▶ _WHAT TO PRODUCE_
Would you please transcribe, exactly as written, the lines of the entries below starting at the one that holds "The starting design, a" and ending at the one that holds "Here is the", both included?

▶ _INFORMATION SUPPLIED_
********************
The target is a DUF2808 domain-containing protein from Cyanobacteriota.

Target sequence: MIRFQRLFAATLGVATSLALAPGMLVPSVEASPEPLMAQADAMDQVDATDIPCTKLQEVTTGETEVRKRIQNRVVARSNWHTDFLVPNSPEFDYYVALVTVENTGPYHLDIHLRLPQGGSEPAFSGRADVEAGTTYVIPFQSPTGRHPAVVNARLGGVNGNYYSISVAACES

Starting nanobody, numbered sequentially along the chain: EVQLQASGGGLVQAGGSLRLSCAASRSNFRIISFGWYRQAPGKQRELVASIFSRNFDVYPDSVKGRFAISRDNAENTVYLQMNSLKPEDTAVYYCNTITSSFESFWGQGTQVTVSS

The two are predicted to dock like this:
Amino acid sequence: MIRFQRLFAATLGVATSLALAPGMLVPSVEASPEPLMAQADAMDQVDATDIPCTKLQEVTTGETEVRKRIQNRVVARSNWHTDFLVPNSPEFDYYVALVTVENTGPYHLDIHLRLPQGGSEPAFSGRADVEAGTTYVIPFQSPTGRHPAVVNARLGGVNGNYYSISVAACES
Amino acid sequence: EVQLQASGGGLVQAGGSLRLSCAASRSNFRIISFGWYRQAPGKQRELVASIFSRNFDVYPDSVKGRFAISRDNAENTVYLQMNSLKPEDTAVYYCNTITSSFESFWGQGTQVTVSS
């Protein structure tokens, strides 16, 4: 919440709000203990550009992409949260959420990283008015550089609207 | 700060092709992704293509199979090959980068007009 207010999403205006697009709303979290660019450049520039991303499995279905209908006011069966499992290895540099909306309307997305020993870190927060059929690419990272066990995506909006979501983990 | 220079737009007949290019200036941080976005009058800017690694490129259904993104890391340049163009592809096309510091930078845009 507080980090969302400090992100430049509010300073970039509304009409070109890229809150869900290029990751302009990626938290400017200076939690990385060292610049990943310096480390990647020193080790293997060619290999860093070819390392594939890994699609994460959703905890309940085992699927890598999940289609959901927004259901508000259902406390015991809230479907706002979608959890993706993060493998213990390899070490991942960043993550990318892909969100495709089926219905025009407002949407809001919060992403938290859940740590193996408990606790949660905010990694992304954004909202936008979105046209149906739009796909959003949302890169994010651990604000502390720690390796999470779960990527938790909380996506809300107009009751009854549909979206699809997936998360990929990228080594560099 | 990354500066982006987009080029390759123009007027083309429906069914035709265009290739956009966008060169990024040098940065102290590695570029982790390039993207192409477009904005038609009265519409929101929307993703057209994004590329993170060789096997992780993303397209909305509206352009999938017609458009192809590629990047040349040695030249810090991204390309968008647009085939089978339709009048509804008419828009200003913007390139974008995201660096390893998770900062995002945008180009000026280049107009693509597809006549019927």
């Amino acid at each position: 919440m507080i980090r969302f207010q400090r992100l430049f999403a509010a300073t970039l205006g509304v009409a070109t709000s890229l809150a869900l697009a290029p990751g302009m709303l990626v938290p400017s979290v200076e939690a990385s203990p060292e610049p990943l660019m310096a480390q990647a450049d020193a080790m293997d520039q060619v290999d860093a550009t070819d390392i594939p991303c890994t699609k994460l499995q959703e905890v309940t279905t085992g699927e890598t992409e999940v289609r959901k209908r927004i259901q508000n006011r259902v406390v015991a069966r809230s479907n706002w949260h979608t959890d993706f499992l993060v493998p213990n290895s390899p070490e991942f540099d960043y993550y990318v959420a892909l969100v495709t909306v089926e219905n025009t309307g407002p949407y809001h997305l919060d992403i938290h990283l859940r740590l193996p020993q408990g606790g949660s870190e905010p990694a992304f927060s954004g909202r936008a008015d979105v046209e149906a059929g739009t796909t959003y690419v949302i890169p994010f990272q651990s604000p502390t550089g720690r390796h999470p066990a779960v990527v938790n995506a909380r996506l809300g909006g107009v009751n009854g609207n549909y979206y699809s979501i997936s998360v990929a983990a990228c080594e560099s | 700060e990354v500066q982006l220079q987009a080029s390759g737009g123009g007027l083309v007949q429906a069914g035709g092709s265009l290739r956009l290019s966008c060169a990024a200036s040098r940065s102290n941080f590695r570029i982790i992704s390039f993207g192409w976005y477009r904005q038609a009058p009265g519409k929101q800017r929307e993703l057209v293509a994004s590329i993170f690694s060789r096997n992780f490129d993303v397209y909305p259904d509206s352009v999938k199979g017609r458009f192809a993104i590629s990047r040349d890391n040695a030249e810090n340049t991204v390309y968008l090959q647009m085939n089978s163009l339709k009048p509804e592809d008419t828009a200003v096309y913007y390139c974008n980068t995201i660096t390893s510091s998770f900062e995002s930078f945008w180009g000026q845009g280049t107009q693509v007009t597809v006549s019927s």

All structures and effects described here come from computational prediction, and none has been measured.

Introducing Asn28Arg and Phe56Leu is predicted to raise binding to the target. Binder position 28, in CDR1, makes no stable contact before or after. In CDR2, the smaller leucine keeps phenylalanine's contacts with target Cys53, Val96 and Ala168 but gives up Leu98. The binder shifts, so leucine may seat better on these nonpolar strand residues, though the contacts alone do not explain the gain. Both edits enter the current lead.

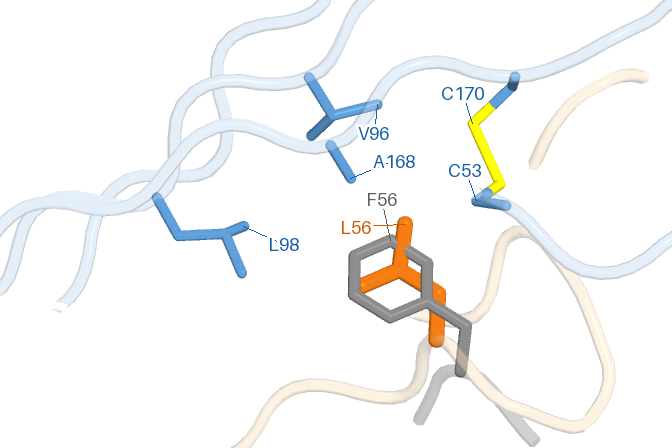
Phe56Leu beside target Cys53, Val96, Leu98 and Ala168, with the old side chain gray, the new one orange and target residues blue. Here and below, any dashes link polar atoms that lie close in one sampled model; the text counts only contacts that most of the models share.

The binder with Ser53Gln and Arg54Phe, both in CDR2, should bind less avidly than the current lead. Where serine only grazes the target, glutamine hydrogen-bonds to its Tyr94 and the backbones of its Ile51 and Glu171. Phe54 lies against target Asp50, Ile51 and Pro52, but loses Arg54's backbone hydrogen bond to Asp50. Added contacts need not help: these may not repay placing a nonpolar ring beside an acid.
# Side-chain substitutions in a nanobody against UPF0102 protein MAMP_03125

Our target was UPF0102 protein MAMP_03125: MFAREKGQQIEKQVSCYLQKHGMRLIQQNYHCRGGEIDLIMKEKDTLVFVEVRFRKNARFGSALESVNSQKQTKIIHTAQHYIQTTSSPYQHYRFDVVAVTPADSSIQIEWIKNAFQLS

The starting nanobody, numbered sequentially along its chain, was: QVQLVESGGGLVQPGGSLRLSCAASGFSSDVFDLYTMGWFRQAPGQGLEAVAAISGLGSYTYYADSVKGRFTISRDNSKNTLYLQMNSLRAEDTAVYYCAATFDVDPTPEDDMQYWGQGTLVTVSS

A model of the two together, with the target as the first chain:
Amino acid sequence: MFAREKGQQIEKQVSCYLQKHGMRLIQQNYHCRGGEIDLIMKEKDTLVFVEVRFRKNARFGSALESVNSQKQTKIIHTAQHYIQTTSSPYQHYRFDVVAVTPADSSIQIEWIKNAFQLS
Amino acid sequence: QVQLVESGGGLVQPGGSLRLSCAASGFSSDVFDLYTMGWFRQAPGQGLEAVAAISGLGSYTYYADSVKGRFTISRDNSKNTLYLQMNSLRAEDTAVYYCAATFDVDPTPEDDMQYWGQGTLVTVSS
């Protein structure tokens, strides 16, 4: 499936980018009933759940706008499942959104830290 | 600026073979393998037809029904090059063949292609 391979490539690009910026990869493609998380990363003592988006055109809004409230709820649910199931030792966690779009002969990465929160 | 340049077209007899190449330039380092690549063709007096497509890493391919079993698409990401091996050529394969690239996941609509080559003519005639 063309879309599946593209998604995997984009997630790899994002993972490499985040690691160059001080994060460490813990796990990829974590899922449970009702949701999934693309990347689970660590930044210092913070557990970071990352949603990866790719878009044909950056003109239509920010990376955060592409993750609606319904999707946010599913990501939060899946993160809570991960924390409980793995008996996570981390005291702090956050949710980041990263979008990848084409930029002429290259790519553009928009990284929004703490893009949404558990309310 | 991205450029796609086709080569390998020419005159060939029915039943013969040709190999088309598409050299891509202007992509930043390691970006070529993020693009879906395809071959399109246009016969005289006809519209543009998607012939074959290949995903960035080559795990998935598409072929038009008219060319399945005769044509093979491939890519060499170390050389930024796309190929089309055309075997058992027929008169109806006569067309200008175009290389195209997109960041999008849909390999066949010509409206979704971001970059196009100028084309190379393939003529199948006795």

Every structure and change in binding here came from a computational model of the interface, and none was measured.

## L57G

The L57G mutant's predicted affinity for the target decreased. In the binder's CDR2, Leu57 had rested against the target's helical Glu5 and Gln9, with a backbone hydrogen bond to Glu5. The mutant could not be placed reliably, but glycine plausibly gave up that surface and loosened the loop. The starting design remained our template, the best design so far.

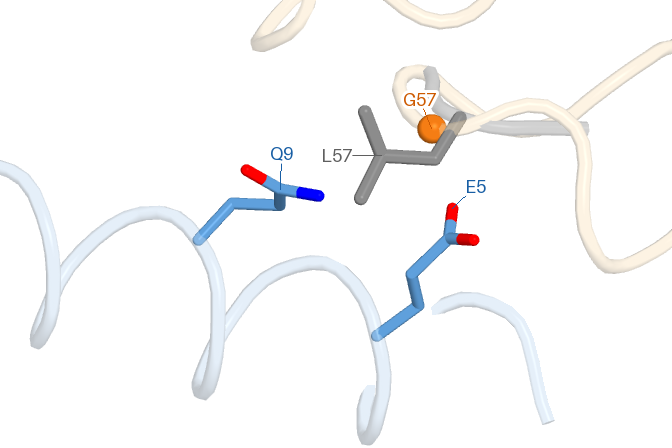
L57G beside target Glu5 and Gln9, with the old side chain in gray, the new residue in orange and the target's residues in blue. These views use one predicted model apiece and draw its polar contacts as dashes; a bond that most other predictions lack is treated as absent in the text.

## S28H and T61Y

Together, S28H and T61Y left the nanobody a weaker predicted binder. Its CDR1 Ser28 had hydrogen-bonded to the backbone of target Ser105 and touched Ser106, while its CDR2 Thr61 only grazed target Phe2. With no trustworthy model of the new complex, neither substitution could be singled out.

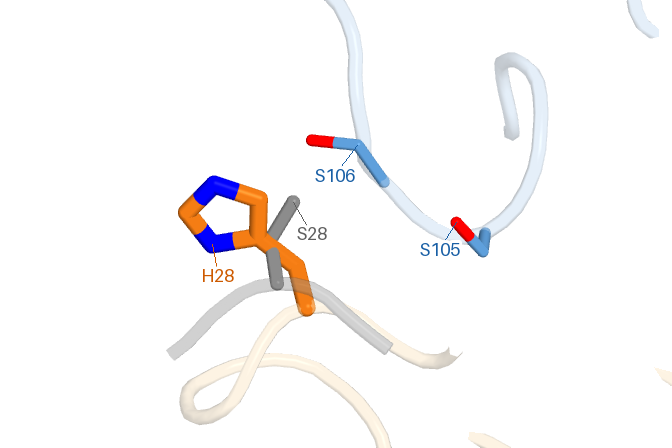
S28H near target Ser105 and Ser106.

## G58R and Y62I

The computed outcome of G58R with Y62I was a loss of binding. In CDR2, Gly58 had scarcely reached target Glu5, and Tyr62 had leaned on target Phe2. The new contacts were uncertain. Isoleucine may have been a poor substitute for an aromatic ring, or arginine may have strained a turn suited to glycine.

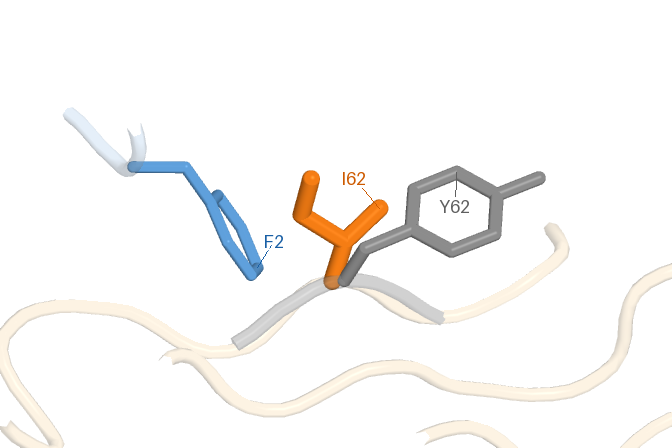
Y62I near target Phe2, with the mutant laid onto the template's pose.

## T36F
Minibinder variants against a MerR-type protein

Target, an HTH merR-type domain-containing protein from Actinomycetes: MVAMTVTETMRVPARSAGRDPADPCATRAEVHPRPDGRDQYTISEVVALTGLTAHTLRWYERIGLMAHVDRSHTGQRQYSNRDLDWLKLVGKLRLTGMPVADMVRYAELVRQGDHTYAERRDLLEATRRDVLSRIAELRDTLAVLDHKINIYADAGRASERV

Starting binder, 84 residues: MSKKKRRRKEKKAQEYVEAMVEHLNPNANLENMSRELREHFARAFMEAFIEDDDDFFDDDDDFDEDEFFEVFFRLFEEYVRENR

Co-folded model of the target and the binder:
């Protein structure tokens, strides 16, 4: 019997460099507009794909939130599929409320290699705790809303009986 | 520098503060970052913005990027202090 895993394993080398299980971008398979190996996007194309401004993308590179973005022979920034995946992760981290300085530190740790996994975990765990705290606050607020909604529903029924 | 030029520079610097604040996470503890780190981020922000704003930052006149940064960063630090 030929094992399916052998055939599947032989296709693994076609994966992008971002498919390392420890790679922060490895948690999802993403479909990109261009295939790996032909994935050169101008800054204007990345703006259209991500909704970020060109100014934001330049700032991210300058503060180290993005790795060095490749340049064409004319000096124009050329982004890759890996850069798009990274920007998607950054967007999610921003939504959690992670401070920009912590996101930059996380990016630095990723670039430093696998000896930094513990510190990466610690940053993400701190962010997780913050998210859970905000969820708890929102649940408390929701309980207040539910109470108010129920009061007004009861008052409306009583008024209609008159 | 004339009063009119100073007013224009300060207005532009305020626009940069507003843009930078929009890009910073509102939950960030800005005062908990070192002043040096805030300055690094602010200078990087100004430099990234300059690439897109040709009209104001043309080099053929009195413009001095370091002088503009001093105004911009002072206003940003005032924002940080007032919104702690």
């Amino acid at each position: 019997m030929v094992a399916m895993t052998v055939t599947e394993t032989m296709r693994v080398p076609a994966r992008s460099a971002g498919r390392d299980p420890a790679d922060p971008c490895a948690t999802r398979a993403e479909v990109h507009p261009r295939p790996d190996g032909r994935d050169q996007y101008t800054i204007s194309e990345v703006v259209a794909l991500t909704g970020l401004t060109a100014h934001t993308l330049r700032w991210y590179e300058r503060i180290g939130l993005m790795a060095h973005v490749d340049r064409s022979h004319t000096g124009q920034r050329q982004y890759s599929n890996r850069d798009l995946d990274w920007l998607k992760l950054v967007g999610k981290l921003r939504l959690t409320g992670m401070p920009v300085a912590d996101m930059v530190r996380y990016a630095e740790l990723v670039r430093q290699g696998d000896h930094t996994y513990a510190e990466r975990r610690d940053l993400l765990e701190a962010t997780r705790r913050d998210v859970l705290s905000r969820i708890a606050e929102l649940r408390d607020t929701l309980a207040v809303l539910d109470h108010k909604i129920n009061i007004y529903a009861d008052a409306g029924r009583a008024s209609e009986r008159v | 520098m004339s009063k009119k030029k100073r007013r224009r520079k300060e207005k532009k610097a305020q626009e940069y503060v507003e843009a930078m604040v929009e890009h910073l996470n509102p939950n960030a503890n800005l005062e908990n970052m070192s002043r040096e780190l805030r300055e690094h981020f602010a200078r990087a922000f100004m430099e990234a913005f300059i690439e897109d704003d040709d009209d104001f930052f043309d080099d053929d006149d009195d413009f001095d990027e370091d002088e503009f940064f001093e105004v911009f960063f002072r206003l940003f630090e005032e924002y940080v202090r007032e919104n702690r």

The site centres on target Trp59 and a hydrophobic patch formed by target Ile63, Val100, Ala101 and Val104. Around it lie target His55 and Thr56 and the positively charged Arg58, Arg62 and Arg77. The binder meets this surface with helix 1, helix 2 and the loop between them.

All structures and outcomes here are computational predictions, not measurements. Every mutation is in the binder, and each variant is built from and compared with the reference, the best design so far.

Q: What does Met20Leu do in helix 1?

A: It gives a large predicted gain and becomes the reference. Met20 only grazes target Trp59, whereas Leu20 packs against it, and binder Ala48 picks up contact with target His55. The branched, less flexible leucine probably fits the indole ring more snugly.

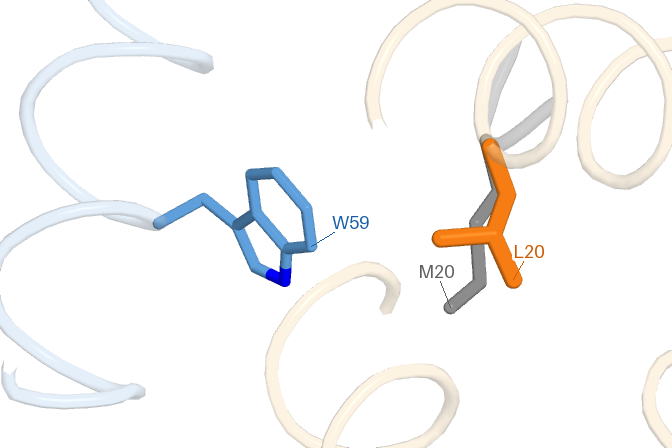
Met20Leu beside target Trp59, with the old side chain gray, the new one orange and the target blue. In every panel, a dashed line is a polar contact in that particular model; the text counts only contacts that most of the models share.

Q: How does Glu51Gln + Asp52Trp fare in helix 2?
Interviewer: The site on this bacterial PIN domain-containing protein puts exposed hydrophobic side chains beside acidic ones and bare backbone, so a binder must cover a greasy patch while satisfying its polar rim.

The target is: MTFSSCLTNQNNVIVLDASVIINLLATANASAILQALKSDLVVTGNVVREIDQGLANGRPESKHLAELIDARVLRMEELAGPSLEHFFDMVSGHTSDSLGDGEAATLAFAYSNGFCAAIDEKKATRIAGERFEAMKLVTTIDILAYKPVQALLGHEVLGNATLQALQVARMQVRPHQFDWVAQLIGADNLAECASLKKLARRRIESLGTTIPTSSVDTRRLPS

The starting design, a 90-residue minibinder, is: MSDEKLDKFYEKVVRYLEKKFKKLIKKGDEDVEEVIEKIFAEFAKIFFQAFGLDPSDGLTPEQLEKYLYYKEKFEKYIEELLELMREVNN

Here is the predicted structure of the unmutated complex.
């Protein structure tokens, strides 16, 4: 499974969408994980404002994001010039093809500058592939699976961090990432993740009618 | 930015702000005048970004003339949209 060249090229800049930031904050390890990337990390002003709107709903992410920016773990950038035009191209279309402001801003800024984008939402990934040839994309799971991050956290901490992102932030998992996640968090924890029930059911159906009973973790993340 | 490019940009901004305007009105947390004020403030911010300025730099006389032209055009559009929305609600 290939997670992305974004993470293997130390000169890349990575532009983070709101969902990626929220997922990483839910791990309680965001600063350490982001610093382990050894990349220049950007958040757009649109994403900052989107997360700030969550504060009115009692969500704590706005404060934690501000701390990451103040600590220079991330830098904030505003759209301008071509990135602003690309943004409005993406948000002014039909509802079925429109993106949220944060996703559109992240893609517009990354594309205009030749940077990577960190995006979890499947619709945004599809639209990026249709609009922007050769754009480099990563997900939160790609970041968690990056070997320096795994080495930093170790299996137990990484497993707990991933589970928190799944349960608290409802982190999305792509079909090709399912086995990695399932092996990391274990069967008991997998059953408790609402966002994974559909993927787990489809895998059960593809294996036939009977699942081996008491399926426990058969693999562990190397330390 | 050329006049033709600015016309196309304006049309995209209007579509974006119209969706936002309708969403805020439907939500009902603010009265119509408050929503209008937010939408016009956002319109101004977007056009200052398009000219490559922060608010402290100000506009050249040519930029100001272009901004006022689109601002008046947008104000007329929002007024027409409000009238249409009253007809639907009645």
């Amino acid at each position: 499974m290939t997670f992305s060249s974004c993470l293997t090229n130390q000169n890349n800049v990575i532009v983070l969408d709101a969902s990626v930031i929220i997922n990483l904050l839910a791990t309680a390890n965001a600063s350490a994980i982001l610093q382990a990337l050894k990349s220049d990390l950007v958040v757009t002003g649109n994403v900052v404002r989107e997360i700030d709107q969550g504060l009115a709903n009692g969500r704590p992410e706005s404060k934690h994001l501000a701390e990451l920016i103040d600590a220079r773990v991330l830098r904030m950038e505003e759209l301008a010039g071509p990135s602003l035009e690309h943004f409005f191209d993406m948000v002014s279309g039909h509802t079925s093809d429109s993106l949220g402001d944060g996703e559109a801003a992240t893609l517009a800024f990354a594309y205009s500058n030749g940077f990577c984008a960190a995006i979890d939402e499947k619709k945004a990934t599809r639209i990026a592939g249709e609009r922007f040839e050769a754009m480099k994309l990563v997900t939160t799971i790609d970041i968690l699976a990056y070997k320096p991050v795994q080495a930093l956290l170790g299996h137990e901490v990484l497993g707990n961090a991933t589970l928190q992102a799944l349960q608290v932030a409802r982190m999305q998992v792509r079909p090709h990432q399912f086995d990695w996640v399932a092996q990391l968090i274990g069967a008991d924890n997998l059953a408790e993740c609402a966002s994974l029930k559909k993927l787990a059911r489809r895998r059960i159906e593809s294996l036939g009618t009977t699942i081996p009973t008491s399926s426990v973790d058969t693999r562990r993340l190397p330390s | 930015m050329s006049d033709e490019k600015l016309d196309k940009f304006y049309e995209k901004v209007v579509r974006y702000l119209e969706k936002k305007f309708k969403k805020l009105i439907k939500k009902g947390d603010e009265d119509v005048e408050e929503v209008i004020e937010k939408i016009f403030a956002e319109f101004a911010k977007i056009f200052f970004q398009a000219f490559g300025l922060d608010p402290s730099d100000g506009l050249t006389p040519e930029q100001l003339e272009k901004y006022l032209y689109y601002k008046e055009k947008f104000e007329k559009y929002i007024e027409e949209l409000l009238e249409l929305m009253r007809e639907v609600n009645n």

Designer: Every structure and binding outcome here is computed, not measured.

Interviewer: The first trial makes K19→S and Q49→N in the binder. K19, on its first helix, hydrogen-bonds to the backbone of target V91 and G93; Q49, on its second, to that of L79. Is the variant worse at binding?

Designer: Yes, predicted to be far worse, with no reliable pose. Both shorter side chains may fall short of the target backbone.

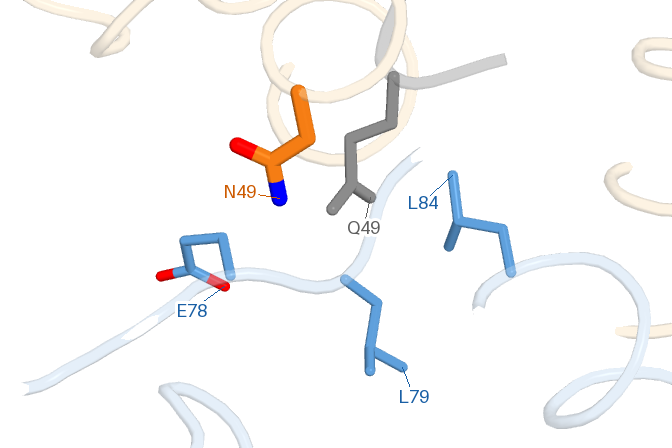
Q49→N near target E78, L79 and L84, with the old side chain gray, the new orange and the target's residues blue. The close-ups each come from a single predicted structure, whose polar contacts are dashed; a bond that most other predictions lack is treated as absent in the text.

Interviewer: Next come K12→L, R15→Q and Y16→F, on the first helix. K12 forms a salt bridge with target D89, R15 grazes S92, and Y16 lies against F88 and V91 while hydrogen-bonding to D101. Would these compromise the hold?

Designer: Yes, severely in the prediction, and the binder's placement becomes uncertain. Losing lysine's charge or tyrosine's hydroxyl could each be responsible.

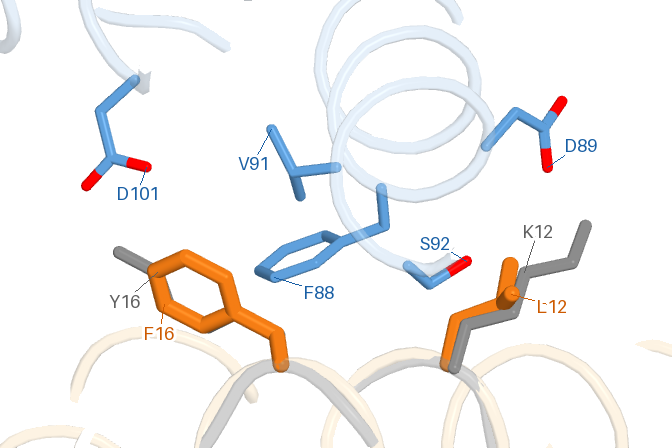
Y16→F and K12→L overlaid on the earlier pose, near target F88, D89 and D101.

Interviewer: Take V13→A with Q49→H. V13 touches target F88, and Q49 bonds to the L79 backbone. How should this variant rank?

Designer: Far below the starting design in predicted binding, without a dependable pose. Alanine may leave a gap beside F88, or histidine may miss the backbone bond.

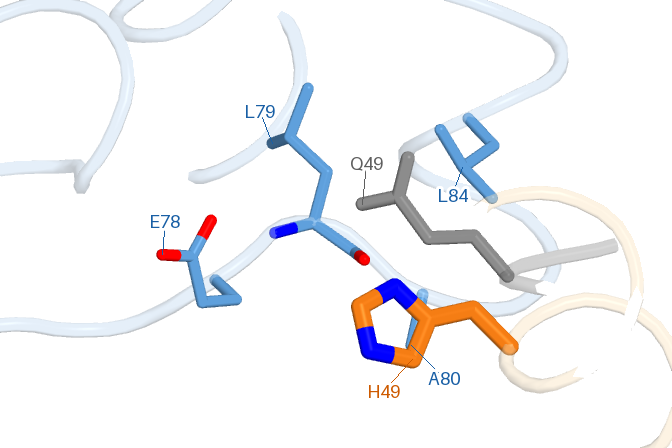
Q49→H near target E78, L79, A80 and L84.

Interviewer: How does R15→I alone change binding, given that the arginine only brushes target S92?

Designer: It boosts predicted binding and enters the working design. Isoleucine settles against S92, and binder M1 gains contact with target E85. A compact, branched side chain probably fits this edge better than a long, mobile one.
********************
▶ _SOLUTION TO THIS EXERCISE_
The starting design, a 90-residue minibinder, is: MSDEKLDKFYEKVVRYLEKKFKKLIKKGDEDVEEVIEKIFAEFAKIFFQAFGLDPSDGLTPEQLEKYLYYKEKFEKYIEELLELMREVNN

Here is the predicted structure of the unmutated complex.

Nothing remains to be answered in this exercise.